##### Dataset extract

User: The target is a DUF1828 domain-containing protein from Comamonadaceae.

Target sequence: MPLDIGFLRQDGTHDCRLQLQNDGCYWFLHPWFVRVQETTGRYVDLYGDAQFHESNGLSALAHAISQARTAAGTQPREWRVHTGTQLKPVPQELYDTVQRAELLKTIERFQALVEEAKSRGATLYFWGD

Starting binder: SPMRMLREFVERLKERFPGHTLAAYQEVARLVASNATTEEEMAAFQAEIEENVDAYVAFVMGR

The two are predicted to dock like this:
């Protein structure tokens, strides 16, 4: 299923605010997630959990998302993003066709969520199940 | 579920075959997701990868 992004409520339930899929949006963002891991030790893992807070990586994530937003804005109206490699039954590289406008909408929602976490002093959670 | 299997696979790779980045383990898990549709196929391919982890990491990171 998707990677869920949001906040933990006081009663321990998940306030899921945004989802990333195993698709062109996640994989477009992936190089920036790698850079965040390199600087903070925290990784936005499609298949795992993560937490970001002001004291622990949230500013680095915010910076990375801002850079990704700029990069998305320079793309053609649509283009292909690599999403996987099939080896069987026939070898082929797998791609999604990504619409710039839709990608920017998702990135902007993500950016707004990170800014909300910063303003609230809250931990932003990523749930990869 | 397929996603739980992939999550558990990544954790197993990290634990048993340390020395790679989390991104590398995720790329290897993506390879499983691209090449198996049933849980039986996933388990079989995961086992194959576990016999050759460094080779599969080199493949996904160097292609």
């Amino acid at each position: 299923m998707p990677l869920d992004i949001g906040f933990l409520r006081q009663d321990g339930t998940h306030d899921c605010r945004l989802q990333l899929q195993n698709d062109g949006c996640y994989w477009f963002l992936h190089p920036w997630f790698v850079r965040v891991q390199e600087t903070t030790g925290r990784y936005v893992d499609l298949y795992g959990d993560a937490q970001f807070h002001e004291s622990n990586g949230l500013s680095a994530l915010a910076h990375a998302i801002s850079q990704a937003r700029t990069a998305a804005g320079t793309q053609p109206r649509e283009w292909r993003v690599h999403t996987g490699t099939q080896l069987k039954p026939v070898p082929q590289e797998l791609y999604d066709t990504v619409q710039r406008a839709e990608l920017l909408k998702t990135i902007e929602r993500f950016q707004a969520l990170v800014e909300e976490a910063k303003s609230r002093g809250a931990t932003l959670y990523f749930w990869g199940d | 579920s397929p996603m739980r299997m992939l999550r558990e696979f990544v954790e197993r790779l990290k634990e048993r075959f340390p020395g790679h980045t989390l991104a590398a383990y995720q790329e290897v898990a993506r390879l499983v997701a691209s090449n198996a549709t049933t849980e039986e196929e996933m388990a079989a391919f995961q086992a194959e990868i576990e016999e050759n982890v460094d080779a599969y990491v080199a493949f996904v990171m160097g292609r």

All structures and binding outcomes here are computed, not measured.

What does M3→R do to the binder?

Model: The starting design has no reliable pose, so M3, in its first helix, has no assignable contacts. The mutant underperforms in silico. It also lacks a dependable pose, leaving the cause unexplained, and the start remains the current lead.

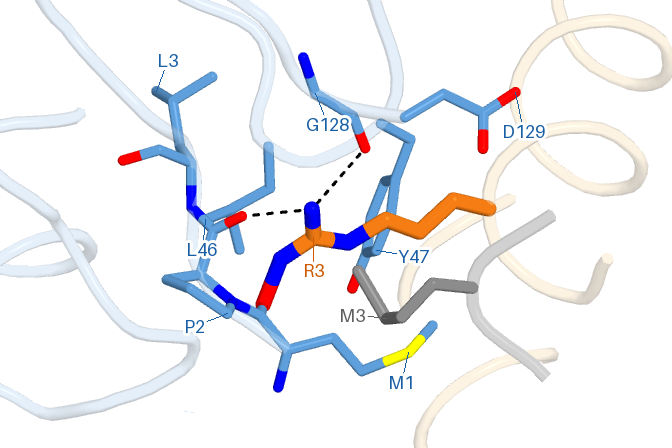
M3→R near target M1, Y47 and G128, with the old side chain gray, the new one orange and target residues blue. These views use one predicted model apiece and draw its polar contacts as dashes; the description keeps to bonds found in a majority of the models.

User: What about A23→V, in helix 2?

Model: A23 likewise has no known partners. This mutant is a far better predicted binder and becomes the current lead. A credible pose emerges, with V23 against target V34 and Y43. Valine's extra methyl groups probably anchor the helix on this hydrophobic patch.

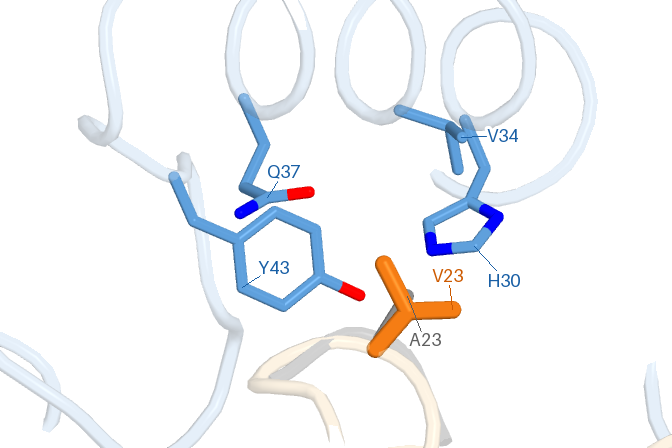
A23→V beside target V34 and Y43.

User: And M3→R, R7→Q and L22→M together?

##########
##### Dataset extract

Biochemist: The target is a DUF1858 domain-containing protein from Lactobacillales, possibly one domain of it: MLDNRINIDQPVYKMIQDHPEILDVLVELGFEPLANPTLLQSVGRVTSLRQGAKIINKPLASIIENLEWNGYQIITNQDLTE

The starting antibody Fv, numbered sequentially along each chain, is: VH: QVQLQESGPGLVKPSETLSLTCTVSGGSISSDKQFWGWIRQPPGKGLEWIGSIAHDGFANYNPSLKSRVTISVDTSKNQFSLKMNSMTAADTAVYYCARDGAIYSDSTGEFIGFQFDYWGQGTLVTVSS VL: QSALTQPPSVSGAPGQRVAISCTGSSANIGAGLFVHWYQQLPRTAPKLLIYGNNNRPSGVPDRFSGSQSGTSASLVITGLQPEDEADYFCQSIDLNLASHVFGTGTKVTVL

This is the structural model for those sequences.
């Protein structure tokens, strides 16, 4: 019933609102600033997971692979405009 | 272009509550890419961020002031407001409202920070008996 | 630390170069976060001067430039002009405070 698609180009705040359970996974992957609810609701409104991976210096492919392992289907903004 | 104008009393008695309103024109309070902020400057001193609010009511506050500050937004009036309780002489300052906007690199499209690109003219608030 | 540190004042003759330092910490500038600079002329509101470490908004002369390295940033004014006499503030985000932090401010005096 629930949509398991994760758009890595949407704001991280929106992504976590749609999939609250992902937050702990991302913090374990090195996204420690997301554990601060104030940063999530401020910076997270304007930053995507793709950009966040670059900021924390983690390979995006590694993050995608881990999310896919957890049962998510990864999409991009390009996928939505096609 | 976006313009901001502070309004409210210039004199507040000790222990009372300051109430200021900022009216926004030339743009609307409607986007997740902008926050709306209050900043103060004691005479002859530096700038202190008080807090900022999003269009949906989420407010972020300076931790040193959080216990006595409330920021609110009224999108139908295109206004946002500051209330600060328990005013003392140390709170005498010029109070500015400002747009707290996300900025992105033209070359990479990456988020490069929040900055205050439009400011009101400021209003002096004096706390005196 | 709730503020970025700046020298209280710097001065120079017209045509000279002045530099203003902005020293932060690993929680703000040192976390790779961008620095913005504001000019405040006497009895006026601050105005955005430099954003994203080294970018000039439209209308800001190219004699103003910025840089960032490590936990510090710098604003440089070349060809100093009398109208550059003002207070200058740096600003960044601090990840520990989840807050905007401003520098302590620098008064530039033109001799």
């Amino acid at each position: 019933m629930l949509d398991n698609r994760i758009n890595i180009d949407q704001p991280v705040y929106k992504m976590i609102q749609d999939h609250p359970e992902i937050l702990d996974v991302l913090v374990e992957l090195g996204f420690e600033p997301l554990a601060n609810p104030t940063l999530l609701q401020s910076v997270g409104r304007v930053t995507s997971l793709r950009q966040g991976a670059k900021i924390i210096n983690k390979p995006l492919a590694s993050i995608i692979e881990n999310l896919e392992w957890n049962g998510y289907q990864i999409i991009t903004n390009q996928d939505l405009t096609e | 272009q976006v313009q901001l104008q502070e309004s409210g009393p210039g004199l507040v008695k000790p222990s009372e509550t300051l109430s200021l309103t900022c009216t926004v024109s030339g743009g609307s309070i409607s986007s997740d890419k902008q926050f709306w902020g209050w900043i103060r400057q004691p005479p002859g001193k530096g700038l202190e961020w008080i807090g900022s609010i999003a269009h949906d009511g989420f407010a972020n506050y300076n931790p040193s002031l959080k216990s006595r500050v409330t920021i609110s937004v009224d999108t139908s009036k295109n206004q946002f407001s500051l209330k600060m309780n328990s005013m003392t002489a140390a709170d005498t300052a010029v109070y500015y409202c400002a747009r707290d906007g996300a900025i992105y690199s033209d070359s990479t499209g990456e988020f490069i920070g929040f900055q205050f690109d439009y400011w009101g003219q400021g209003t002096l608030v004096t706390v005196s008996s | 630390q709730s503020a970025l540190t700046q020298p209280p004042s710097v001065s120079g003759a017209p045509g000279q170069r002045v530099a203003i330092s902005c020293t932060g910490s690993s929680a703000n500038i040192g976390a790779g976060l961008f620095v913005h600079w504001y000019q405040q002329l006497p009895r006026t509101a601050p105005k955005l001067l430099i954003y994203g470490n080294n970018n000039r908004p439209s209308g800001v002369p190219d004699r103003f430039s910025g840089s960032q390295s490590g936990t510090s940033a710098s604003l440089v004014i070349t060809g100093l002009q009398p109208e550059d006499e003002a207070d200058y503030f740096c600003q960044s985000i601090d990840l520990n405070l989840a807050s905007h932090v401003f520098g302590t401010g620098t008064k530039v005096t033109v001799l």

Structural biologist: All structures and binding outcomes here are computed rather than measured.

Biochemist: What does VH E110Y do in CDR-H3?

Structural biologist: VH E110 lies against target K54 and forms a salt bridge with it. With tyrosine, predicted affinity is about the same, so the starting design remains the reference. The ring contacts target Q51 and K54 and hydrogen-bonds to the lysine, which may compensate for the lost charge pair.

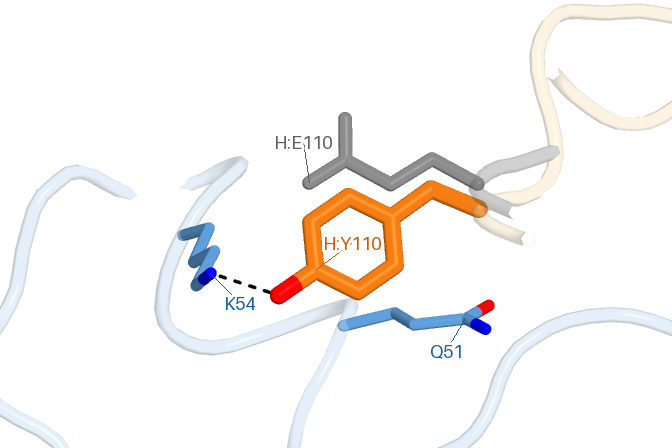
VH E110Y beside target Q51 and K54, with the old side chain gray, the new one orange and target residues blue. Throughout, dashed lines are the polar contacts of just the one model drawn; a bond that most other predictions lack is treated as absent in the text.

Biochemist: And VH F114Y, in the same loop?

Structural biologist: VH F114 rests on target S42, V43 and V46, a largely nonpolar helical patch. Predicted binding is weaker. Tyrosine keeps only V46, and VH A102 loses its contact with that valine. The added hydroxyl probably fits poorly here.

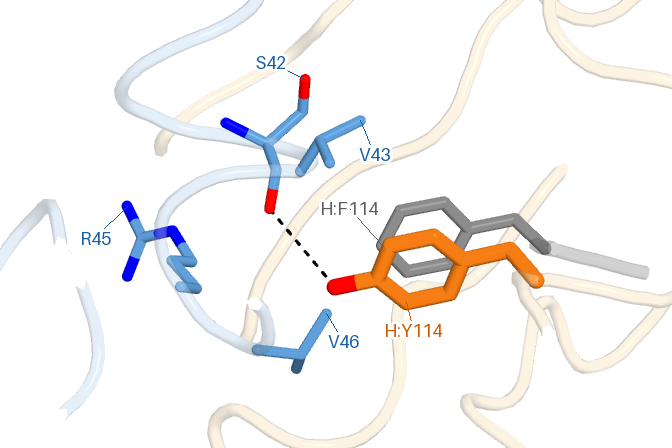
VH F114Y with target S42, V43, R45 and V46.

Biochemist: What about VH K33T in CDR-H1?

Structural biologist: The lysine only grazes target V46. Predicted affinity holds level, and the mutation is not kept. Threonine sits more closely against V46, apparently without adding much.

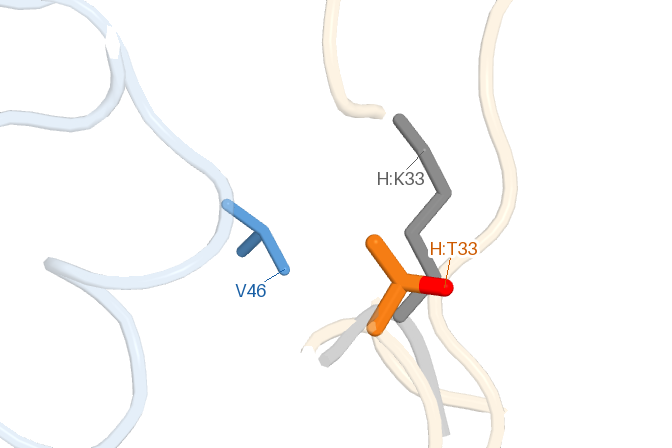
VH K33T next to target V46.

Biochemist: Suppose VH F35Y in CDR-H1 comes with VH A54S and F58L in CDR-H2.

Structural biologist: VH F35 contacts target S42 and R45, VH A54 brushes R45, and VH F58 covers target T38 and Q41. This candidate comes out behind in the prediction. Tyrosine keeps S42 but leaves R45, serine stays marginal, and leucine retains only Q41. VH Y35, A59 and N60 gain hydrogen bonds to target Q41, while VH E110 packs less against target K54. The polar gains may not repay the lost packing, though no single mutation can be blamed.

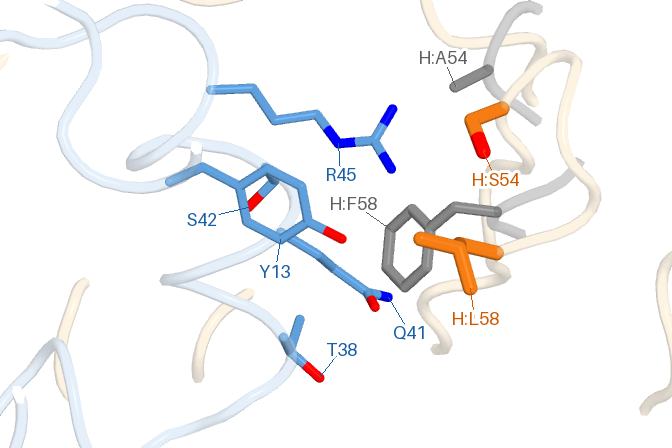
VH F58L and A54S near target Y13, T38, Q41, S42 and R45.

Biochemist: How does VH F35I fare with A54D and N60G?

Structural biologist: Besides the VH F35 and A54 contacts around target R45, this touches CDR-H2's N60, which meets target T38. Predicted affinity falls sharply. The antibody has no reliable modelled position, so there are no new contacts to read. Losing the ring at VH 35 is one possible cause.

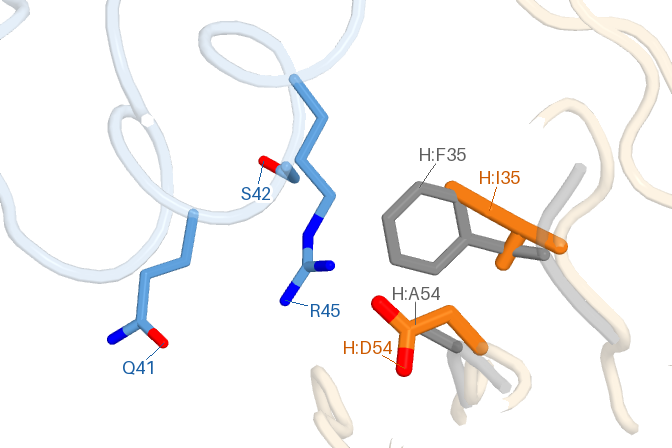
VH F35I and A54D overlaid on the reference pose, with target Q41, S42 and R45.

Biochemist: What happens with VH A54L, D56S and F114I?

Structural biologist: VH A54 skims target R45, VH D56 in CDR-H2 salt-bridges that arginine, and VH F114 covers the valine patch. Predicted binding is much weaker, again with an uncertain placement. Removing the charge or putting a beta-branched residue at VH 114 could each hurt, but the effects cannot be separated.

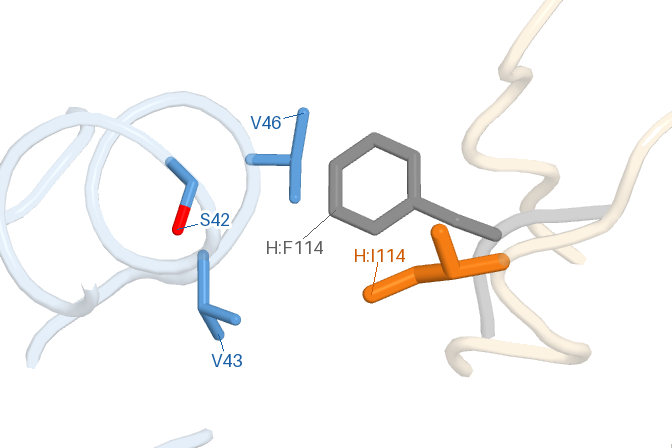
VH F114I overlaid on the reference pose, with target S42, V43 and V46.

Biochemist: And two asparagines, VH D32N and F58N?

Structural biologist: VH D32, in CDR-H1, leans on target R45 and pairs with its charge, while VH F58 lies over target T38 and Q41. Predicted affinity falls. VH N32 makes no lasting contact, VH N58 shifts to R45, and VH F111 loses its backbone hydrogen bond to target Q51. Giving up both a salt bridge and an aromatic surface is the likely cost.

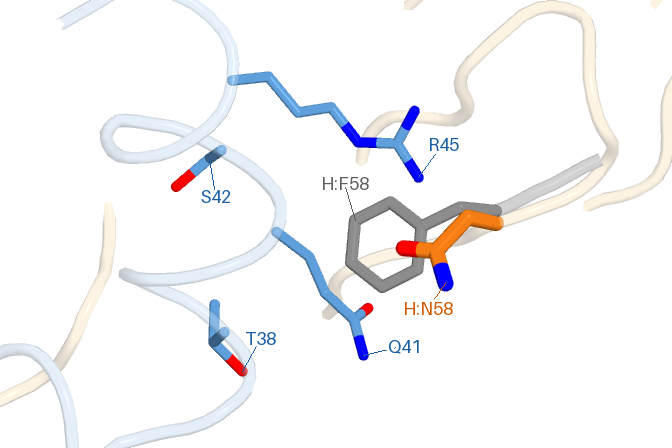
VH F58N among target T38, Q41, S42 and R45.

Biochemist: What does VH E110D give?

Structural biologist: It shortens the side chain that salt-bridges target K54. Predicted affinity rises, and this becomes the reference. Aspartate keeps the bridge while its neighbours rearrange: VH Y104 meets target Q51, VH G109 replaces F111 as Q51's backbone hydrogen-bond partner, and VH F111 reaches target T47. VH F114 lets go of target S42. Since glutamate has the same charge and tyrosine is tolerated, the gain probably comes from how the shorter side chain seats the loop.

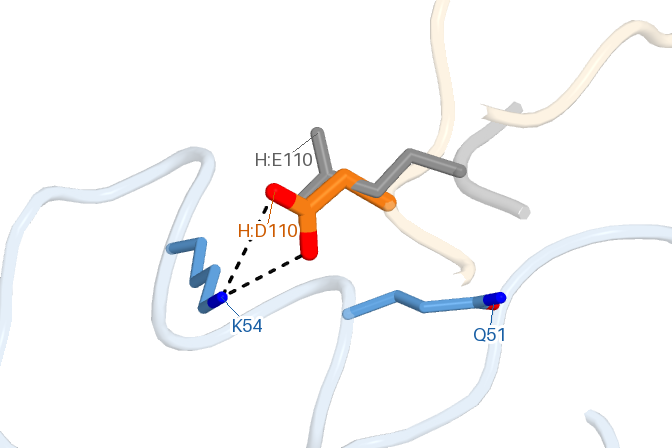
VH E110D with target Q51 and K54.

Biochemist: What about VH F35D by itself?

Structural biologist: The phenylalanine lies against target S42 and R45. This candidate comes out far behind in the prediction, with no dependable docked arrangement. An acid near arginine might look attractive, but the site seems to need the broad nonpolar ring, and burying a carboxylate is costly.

##########

• **Problem details**
Copy all lines from the entries that contain the word "structures".

• **Task answer**
All structures and binding outcomes here are computed, not measured.
Structural biologist: All structures and binding outcomes here are computed rather than measured.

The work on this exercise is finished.